Die Druckverhältnisse sind hierbei so ausgelegt, daß an der Gleitringdichtung immer
ein Druck vorherrscht, der dem Dampfdruck einer Fördermitteltemperatur entspricht,
die ungefähr 20 °C über der Betriebstemperatur des Fördermittels liegt. Da alle Komponenten
der Gleitringdichtung auf den hohen Temperaturbereich abgestimmt sind, ist deren zuverlässiger
Einsatz bei einem Betrieb in dem gewünschten Temperaturbereich gewährleistet. Verdampfungen
im Bereich der Gleitflächen werden somit in einfachster Weise unterbunden.
[0006] Ein Ausführungsbeispiel der Erfindung ist in der Zeichnung dargestellt und wird im
folgenden näher beschrieben. Eine mehrstufige Pumpe (1) ist mit einer Entlastungseinrichtung
(2) ausgerüstet, welcher ein Gleitringdichtungsraum (3) zur Abdichtung der Welle (4)

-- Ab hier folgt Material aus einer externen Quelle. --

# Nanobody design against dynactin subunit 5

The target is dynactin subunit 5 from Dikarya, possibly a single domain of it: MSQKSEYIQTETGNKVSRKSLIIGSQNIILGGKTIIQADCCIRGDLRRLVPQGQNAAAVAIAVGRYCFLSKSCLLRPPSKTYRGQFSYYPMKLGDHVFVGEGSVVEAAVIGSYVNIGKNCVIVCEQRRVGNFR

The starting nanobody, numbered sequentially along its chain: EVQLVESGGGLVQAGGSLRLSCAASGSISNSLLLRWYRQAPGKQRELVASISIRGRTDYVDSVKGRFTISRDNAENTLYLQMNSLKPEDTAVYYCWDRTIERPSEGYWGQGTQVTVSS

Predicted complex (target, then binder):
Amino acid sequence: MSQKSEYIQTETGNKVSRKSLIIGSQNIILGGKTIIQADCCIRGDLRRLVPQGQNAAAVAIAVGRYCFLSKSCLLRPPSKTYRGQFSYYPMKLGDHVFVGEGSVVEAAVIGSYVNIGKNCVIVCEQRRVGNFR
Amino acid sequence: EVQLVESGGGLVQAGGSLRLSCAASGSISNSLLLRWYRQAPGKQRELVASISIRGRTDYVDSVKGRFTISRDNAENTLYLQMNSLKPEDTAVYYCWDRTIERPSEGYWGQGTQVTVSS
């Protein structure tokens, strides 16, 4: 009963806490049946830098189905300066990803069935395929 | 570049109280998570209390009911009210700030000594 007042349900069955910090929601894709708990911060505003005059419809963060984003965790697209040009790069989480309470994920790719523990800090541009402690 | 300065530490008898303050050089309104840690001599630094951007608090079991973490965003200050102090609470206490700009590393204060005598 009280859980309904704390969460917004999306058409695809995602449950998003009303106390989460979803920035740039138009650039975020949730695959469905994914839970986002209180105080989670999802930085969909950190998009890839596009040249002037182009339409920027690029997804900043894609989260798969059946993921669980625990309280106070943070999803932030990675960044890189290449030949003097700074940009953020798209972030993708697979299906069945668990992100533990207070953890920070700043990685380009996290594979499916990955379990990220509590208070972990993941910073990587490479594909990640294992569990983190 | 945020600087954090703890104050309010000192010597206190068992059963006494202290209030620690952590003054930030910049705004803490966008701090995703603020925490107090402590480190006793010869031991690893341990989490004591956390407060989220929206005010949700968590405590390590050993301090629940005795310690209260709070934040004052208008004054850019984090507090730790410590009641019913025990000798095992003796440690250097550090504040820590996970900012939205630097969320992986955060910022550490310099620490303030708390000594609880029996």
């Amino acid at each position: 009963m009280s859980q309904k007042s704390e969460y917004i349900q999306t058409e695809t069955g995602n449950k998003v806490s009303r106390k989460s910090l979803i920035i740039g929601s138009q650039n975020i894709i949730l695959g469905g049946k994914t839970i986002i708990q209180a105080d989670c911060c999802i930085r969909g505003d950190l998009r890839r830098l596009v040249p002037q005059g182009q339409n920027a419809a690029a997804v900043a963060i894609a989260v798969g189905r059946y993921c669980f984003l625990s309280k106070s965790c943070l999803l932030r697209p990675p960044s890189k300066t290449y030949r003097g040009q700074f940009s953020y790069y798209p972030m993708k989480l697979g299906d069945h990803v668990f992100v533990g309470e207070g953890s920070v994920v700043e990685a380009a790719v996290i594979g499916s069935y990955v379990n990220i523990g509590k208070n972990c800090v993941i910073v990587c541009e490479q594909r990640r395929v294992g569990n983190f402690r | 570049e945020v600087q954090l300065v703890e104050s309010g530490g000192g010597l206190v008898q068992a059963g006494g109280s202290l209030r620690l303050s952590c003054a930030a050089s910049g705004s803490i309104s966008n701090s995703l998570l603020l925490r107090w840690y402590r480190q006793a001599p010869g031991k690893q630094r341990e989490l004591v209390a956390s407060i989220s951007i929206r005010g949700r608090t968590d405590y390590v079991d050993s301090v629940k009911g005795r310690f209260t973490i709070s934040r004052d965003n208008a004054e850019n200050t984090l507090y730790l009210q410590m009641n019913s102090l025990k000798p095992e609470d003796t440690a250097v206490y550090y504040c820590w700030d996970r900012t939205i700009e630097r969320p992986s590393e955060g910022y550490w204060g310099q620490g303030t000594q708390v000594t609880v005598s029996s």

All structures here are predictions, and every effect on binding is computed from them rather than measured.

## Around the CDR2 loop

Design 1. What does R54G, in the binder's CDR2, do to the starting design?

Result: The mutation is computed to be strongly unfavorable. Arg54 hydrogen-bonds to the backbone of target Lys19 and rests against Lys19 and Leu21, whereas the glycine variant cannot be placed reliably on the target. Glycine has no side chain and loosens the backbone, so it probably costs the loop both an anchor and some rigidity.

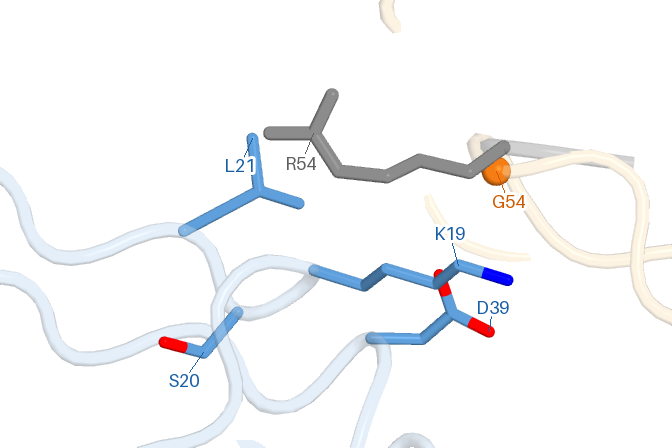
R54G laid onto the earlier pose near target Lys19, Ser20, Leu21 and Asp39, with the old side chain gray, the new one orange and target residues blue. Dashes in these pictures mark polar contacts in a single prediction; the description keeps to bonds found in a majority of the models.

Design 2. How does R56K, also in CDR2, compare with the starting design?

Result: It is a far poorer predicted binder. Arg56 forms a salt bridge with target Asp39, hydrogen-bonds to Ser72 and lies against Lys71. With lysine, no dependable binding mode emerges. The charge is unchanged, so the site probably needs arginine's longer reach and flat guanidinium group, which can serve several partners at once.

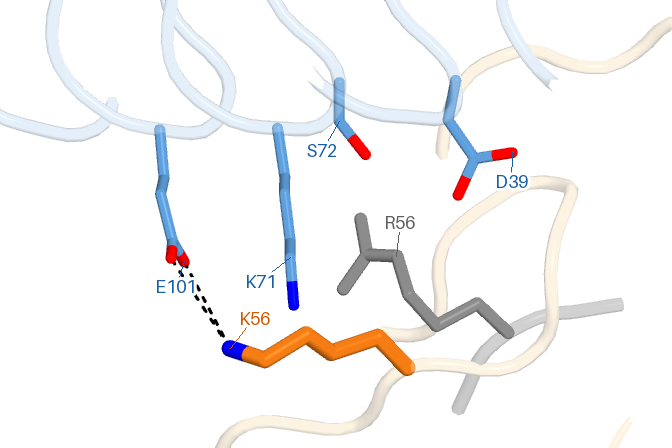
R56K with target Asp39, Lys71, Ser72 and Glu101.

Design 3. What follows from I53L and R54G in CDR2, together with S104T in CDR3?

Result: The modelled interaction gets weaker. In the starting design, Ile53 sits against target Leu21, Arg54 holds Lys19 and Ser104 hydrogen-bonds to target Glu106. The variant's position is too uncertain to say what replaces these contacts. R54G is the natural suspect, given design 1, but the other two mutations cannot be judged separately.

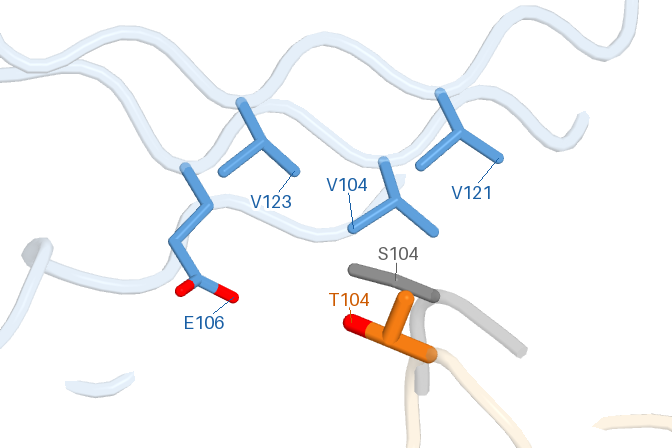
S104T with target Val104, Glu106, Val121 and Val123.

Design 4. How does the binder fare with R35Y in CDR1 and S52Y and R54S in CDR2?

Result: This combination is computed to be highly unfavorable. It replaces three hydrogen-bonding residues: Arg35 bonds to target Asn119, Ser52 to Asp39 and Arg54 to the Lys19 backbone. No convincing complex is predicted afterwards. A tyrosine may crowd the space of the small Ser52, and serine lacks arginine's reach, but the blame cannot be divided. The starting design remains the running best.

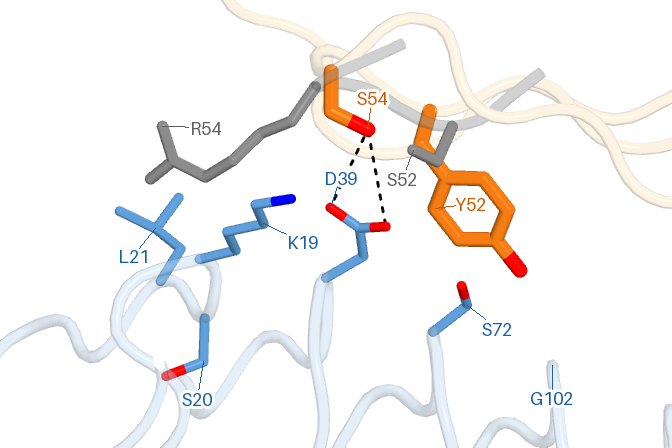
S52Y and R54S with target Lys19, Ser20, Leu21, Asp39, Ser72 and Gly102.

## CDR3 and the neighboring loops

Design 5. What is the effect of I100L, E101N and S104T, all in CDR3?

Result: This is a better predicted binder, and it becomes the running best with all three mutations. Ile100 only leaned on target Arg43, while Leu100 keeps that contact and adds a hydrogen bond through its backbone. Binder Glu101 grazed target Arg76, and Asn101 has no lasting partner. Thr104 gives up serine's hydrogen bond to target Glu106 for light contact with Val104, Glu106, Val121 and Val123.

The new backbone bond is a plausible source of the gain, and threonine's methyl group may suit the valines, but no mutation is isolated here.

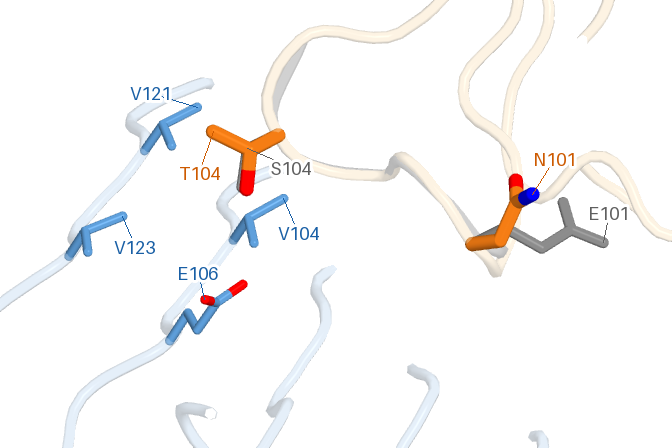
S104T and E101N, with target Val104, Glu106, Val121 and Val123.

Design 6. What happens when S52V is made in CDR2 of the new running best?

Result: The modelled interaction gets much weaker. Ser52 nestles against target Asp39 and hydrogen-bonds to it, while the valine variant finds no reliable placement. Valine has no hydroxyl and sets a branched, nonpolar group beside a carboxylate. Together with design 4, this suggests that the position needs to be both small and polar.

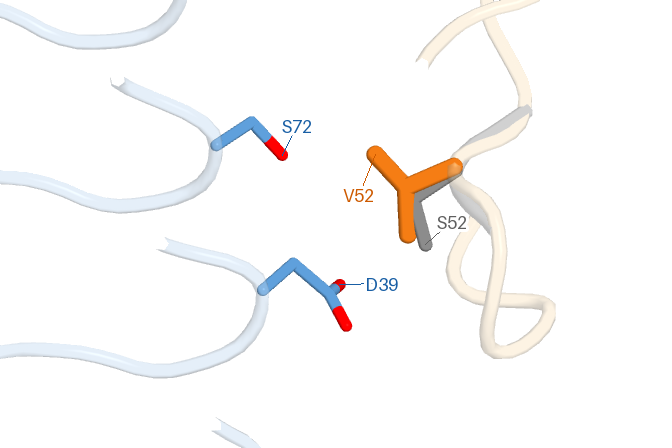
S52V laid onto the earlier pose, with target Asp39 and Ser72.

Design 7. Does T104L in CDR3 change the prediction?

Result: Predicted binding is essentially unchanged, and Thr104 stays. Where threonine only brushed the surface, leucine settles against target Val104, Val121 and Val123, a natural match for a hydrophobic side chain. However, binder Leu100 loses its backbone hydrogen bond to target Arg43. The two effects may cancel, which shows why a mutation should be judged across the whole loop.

nachgeordnet ist. Das aus der Entlastungseinrichtung (2) austretende Entlastungswasser
kühlt und schmiert direkt die Gleitringdichtung (5). Um Verdampfungen innerhalb des
Gleitringdichtungsraumes (3) zu verhindern, ist dieser durch eine Rückführleitung
(6) mit dem Druckraum (7) der ersten Pumpenstufe (8) verbunden. Der hier vorherrschende
Druck verhindert ein Verdampfen der im Gleitringdichtungsraum (3) befindlichen heißen
Flüssigkeit. Die Rückführleitung (6) kann auch in einen anderen, einen hohen Druck
aufweisenden Raum der ersten oder einer anderen Pumpenstufe höheren Druckes einmünden.
[0007] Dieses System ist vorteilhaft einsetzbar bei Pumpen mit druckseitigem Antriebswellendurchtritt,
da somit bei dieser Maschine die Saugseite mediumgeschmiert ausgebildet werden kann.

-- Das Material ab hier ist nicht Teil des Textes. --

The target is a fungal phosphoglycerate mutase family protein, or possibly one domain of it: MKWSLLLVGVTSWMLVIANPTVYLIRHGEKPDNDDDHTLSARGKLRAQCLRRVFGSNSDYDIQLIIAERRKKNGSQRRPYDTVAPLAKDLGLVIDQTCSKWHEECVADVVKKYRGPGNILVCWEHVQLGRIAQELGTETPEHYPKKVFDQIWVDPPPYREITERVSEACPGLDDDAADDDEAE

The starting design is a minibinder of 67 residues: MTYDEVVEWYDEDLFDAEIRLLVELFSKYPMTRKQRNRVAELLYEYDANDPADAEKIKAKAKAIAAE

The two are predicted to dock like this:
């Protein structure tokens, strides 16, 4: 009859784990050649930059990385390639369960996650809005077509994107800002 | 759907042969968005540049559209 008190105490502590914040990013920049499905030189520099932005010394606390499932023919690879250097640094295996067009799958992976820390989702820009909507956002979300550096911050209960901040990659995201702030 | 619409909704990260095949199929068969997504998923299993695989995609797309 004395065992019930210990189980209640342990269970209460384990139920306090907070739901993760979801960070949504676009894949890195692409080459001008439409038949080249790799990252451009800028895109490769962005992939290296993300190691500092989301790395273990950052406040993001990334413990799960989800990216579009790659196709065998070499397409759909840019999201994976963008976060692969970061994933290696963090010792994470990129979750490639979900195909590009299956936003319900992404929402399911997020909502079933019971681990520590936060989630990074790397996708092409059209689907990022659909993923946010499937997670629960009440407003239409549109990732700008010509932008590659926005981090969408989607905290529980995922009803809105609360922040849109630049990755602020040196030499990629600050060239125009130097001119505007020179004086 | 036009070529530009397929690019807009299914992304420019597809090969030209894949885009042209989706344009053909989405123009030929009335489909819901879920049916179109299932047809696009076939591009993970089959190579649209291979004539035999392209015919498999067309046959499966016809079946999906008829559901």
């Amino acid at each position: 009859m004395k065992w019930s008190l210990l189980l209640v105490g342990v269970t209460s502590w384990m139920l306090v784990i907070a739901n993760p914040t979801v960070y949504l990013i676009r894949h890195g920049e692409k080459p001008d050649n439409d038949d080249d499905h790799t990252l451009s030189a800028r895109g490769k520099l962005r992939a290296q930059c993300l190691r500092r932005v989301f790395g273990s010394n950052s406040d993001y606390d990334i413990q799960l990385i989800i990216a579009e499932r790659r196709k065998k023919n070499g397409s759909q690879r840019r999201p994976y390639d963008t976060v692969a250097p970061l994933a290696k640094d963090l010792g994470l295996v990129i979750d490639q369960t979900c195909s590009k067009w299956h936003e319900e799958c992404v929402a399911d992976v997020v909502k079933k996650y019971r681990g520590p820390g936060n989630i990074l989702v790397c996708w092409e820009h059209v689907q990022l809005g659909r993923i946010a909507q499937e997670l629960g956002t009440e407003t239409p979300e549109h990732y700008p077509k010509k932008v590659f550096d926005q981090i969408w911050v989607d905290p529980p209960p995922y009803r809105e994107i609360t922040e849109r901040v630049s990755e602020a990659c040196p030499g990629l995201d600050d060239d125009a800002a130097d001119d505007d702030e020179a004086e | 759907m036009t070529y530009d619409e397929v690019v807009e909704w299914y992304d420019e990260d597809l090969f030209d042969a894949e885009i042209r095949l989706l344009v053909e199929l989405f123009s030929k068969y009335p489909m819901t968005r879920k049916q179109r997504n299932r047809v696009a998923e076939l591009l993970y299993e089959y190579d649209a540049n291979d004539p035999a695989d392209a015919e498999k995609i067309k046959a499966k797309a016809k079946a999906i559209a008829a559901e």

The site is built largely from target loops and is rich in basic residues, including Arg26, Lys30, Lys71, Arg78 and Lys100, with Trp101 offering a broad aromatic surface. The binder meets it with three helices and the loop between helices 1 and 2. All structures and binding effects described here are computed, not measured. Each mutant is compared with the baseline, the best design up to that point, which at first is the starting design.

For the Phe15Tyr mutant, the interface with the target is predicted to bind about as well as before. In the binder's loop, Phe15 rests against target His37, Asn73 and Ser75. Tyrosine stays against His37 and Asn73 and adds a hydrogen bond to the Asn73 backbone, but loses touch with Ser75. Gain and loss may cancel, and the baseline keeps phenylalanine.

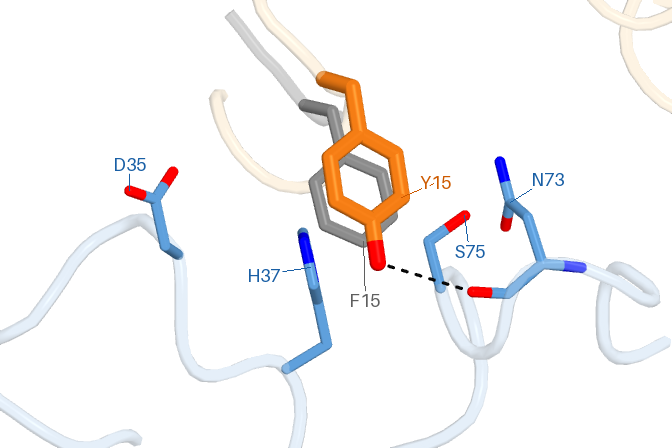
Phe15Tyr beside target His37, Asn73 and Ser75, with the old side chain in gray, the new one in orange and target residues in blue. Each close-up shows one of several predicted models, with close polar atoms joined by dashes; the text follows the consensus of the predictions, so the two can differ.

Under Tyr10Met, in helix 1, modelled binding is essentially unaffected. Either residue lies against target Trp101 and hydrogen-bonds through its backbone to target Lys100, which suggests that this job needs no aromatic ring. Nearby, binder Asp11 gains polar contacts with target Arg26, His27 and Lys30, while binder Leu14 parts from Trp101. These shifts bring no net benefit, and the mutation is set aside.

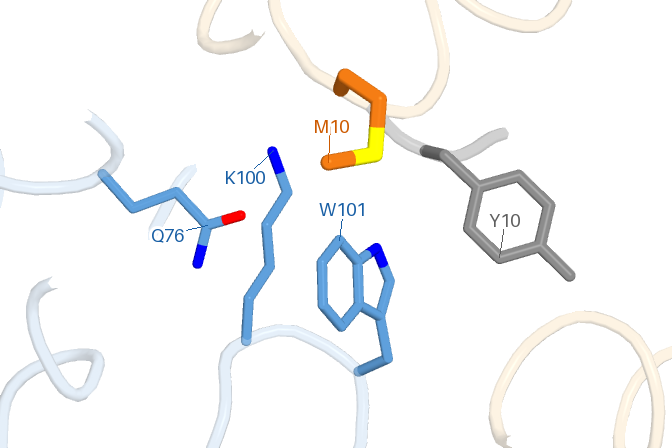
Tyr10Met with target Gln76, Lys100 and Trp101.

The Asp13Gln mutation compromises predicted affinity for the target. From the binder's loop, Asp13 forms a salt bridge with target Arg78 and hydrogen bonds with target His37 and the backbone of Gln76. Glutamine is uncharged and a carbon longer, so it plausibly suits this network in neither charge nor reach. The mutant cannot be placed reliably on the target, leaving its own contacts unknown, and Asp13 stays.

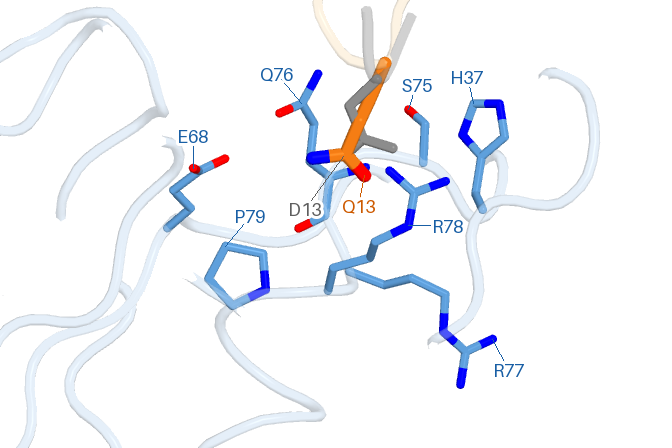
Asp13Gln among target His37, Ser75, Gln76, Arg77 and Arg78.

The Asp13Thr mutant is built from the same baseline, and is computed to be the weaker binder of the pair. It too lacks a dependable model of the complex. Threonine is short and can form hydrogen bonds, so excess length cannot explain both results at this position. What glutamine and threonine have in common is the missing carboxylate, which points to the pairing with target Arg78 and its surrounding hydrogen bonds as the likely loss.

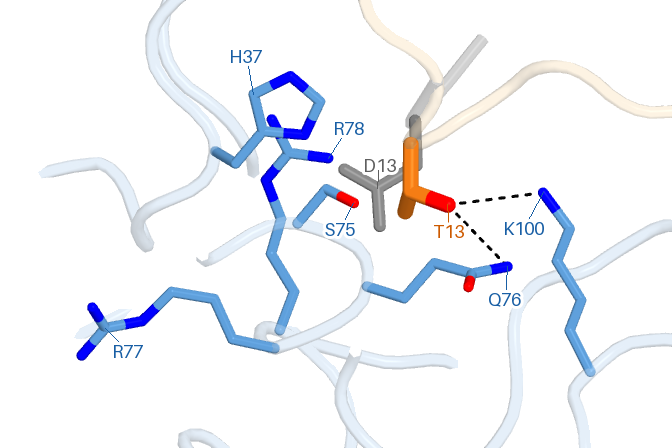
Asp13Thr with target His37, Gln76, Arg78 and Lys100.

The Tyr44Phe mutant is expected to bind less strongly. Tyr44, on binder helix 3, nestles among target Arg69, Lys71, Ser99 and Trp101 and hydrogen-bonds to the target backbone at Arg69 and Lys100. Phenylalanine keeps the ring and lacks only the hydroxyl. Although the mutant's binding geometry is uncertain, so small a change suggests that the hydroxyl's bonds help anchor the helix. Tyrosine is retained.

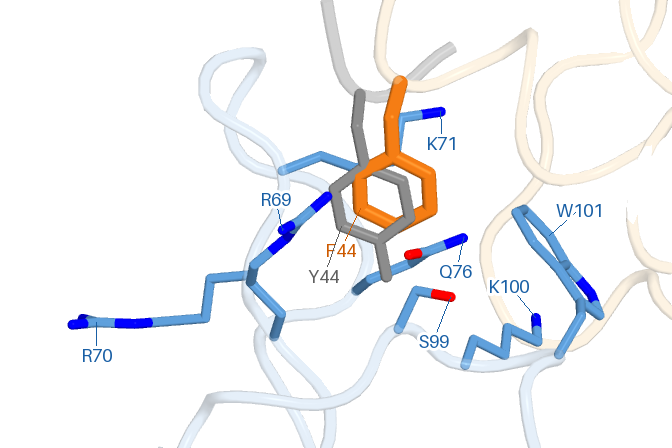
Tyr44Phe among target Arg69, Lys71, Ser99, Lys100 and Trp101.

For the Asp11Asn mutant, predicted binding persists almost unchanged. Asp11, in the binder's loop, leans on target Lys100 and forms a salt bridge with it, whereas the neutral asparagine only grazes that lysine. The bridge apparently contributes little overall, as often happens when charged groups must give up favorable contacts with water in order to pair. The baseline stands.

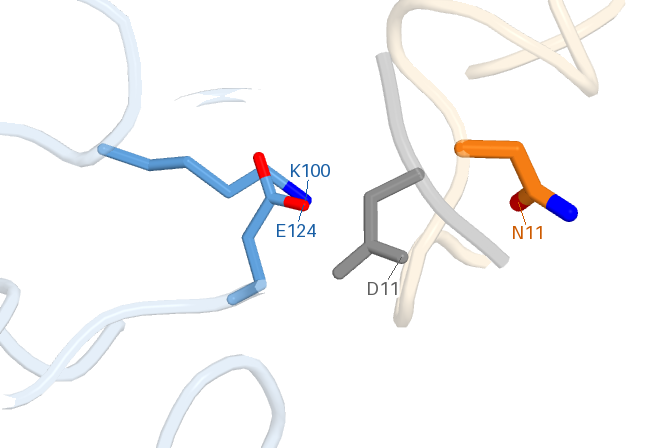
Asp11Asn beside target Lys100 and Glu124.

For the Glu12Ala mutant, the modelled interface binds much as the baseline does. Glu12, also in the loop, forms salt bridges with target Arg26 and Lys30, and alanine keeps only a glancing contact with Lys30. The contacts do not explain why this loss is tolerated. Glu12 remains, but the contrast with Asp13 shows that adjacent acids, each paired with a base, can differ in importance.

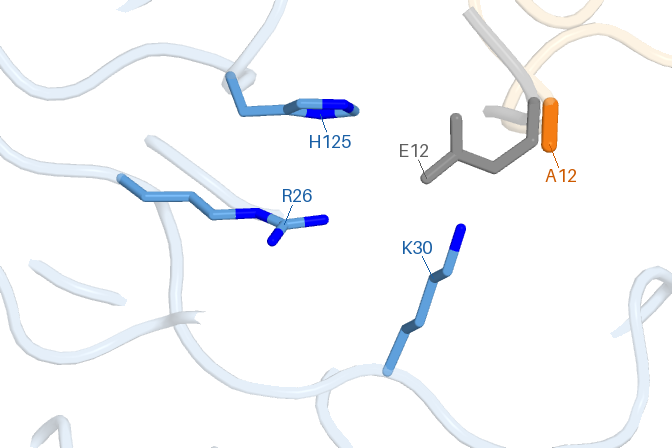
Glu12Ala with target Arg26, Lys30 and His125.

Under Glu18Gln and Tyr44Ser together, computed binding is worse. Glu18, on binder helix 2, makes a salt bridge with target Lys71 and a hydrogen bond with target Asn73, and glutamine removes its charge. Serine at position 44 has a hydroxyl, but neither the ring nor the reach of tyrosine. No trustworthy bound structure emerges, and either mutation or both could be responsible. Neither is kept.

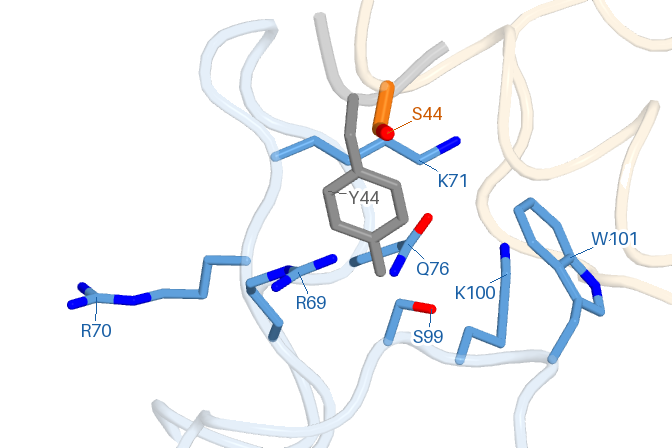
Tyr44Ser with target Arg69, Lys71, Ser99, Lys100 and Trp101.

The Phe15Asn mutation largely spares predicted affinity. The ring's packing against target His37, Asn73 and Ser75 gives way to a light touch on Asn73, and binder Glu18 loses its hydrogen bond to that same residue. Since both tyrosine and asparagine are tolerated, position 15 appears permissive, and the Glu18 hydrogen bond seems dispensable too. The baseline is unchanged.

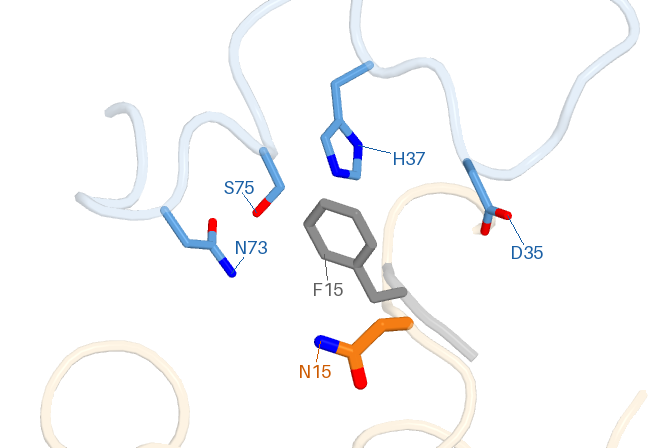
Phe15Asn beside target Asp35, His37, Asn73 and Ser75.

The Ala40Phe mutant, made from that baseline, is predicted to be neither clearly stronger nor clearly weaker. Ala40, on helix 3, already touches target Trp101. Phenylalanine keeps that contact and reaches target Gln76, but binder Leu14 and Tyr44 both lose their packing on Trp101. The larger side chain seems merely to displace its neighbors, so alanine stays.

Ein saugseitiger Wellendurchtritt würde dagegen für die Gleitringdichtung immer die
Beaufschlagung mit dem Zulaufdruck bedeuten oder der Dichtungsraum müßte mit einem
Drosselsystem in aufwendiger Weise abgegrenzt werden.
1. Kreiselpumpe in mehrstufiger Bauart, insbesondere Speisepumpe, mit einer Entlastungseinrichtung
für den Axialschub, der Entlastungseinrichtung nachgeordneten Wellenabdichtung und
einer den Raum zwischen Wellenabdichtung und Entlastungseinrichtung mit einer Pumpenstufe
niedrigeren Drucks verbindenden Rückführleitung, dadurch gekennzeichnet, daß die Wellenabdichtung als Gleitringdichtung (5) ausgebildet ist und daß die aus
dem Gleitringdichtungsraum (3) ausmündende Rückführleitung (6) mit der ersten Pumpenstufe
(8) oder einer Pumpenstufe höheren Druckes verbunden ist.